**Task**
Each line below with the string "Repeated" should be copied.

**Material provided**

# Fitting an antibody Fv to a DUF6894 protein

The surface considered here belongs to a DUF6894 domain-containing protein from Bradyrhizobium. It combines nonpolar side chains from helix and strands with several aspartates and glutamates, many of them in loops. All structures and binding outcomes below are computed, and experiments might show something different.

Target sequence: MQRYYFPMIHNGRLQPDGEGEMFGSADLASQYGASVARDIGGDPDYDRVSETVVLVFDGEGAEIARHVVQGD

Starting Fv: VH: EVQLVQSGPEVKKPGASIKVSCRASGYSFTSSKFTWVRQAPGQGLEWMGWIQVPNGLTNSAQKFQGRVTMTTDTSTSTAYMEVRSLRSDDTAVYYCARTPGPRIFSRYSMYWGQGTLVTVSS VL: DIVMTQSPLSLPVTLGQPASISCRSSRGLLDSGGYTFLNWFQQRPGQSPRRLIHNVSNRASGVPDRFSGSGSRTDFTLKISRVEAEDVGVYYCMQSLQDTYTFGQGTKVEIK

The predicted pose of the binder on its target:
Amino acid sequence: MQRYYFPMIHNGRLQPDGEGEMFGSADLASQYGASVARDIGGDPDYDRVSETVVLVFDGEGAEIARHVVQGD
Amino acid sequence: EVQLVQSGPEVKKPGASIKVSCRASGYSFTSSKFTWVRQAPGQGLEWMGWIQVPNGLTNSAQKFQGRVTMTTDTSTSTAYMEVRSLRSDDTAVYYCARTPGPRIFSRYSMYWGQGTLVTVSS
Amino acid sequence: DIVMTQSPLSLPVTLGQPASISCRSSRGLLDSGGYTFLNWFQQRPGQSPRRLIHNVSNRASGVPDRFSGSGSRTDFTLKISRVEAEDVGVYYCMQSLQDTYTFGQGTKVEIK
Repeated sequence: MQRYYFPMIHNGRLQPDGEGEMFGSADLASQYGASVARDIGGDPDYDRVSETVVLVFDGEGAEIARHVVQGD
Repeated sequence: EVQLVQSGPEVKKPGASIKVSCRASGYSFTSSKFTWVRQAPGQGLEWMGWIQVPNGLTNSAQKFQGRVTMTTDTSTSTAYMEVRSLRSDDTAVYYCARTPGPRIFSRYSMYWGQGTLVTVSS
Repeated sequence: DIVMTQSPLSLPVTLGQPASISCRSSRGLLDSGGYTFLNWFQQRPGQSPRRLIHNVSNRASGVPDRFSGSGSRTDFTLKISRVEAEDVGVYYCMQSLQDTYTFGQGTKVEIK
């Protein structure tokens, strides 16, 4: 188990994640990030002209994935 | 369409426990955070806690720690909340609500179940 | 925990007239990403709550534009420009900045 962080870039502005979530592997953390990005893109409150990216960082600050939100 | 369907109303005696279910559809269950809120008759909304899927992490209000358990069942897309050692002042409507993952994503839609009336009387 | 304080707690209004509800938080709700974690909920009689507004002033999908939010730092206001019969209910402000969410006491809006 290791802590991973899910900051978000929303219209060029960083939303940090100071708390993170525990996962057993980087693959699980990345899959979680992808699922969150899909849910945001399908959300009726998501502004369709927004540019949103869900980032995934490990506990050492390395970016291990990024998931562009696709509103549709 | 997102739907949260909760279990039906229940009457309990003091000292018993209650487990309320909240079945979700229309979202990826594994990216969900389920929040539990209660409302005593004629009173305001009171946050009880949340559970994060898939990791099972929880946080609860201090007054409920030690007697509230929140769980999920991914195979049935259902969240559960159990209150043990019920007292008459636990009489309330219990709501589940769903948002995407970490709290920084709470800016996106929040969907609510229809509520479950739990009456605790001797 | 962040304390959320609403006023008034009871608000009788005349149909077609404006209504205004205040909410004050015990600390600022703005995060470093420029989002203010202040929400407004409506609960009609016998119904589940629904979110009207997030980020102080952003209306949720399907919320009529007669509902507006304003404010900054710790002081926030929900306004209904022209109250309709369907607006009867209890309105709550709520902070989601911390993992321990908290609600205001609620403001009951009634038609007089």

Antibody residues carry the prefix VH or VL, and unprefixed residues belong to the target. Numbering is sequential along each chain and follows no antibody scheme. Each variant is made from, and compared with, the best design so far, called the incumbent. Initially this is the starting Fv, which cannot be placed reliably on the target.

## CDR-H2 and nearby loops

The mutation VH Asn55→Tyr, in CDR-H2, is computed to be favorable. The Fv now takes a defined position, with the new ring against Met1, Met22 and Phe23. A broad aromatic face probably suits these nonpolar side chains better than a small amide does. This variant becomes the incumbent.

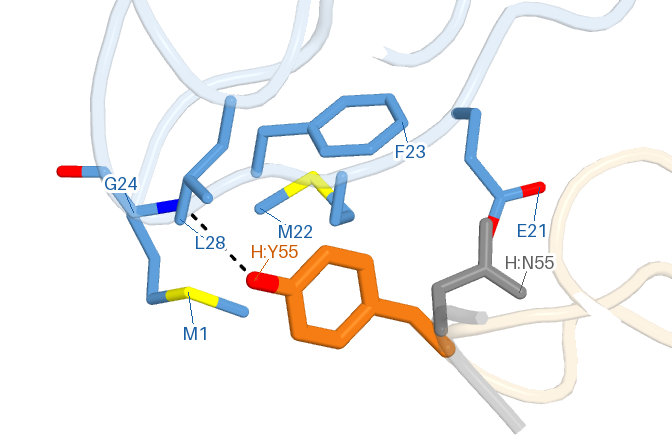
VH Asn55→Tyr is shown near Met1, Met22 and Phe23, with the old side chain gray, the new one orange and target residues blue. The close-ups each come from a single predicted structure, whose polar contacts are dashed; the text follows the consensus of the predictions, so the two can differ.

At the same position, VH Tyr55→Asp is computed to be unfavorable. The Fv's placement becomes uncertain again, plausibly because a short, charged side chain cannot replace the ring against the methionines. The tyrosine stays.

**Answer for the task**
Repeated sequence: MQRYYFPMIHNGRLQPDGEGEMFGSADLASQYGASVARDIGGDPDYDRVSETVVLVFDGEGAEIARHVVQGD
Repeated sequence: EVQLVQSGPEVKKPGASIKVSCRASGYSFTSSKFTWVRQAPGQGLEWMGWIQVPNGLTNSAQKFQGRVTMTTDTSTSTAYMEVRSLRSDDTAVYYCARTPGPRIFSRYSMYWGQGTLVTVSS
Repeated sequence: DIVMTQSPLSLPVTLGQPASISCRSSRGLLDSGGYTFLNWFQQRPGQSPRRLIHNVSNRASGVPDRFSGSGSRTDFTLKISRVEAEDVGVYYCMQSLQDTYTFGQGTKVEIK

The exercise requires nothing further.